Gainesville woman’s famous Polaroid of Kennedy’s killing expected to fetch small fortune at auction
By Robert Wilonsky
rwilonsky@dallasnews.com
Dallas Morning News
10:31 am on October 18, 2013
http://thescoopblog.dallasnews.com/2013/10/gainesville-womans-polaroid-of-kennedys-killing-expected-to-fetch-small-fortune-at-auction.html/
Mary Ann Moorman took the most famous — and, consequentially, the most controversial — photograph of President John Kennedy’s assassination: the one that spawned the so-called Badge Man, the one that shows Abraham Zapruder at his perch in Dealey Plaza, the one that got her subpoenaed by the House Select Committee on Assassinations years later. Decades ago Gary Mack, now curator of the Sixth Floor Museum at Dealey Plaza, was obsessed with Moorman’s photos — not just the one taken at the moment of the killing, but those taken just before and just after.
But Mack can’t talk about Moorman’s photos now: It’s the museum’s policy to keep mum on items up for auction, and on November 14 — what timing — Cincinnati-based Cowan’s Auctions is auctioning off that Polaroid. It’s expected to go for around $50,000 to $75,000, despite the fact there’s not much of it left 50 years later.

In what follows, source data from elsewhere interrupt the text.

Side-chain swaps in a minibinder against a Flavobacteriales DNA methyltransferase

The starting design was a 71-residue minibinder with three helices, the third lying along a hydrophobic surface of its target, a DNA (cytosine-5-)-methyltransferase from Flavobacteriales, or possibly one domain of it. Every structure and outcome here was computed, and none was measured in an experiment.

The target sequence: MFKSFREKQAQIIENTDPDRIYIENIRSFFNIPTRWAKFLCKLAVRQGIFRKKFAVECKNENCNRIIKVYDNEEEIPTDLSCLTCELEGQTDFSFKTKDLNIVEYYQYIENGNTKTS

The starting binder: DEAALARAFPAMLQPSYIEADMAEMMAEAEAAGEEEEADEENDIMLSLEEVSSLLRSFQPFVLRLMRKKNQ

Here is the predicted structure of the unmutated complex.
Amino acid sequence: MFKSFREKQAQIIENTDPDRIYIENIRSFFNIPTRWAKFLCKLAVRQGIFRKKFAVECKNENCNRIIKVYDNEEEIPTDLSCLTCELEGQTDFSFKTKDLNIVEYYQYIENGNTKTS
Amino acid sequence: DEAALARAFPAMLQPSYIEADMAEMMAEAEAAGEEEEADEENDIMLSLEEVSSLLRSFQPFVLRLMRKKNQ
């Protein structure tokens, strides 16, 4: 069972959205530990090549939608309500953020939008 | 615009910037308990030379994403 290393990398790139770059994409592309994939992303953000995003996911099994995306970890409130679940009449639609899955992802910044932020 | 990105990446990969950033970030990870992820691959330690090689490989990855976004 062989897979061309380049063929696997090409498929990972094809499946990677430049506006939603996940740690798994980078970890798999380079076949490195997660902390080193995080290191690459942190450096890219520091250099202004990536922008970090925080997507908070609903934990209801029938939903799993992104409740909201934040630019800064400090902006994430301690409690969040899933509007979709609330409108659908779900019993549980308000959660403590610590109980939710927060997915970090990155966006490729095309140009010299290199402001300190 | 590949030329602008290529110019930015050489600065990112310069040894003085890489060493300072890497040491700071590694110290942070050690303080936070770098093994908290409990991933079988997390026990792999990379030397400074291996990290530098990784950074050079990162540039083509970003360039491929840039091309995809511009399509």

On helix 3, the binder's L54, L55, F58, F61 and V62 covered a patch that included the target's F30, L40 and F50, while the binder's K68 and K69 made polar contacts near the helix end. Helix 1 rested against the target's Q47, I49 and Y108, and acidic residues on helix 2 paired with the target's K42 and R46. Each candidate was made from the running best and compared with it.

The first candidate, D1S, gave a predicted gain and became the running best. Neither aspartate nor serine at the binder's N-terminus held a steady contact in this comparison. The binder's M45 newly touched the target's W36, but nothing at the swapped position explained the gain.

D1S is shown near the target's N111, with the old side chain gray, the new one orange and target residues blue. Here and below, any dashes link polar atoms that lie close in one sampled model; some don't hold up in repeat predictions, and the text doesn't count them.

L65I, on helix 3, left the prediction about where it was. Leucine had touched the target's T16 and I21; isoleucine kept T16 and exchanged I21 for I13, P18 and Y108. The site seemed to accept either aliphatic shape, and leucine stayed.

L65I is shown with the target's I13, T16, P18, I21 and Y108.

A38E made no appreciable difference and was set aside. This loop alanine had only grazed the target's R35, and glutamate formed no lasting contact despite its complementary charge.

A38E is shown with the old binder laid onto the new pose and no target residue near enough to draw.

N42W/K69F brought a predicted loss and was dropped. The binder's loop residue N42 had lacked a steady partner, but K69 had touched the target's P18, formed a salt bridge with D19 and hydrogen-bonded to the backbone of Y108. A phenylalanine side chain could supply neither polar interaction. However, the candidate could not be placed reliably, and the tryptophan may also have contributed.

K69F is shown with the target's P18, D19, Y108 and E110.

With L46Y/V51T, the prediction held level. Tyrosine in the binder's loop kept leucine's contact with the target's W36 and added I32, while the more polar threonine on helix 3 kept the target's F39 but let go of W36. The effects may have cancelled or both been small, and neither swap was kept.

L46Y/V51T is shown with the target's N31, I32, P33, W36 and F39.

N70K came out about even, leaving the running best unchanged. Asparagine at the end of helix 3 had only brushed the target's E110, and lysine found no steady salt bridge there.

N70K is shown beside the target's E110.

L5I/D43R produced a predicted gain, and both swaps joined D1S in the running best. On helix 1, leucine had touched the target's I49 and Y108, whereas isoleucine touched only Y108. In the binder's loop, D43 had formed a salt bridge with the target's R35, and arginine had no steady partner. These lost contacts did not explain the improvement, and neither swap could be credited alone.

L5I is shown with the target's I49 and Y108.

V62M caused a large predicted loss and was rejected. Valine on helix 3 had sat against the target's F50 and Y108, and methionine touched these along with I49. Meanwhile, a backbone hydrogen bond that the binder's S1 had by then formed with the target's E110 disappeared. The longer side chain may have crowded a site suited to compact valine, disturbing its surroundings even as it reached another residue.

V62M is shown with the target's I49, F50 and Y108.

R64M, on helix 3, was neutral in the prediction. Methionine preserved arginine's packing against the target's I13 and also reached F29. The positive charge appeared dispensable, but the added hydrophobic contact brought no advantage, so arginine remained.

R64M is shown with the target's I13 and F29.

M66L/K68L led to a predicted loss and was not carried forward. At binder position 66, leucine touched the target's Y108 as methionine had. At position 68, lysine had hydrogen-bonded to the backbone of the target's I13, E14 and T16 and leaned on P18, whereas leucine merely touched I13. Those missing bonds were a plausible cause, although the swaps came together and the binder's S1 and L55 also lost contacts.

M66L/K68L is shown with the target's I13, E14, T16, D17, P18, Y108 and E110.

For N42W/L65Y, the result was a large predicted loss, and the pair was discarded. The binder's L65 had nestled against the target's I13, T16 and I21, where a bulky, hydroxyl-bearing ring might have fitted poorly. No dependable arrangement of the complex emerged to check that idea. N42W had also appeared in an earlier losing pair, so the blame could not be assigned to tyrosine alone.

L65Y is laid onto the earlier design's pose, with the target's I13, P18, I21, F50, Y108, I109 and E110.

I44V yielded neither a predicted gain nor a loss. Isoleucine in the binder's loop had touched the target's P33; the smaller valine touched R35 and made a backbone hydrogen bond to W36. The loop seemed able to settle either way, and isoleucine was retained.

On November 22, 1963, Hill was interviewed by the Dallas County Sheriff’s Department about what she saw. She explained:
Mrs. Jean Hill and I were standing on the grass by the park on Elm Street between the underpass and the corner of Elm & Houston. I had a Polaroid Camera [sic] with me and was intending to take pictures of President Kennedy and the motorcade. As the motorcade started toward me I took two pictures. As President Kennedy was opposite me I took a picture of him. As I snapped the picture of President Kennedy, I heard a shot ring out. President Kennedy kind of slumped over. Then I heard another shot ring out and Mrs. Kennedy jumped up in the car and said, “My God he had been shot.” When I heard these shots ring out, I fell to the ground to keep from being hit myself. I heard three or four shots in all. After the pictures I took were developed, the Picture [sic] of President Kennedy showed him slumped over. When the pictures were developed, they came out real light. These pictures have been turned over to Officers [sic] investigating this incident.
The photo appeared in the Dallas Times Herald; it would be a few more days before it became national news.
Mooreman is the subject of a new short film by Dallas documentary filmmaker Alan Govenar: The Silent Witness Speaks, which is screening at this very moment as part of an exhibition at the International Center of Photography in New York City.
When asked by the Cincinnati Enquirer why she’s selling the photo, the 81-year-old offers a simple, reasonable answer: “I don’t need the picture any longer. I have the memories.”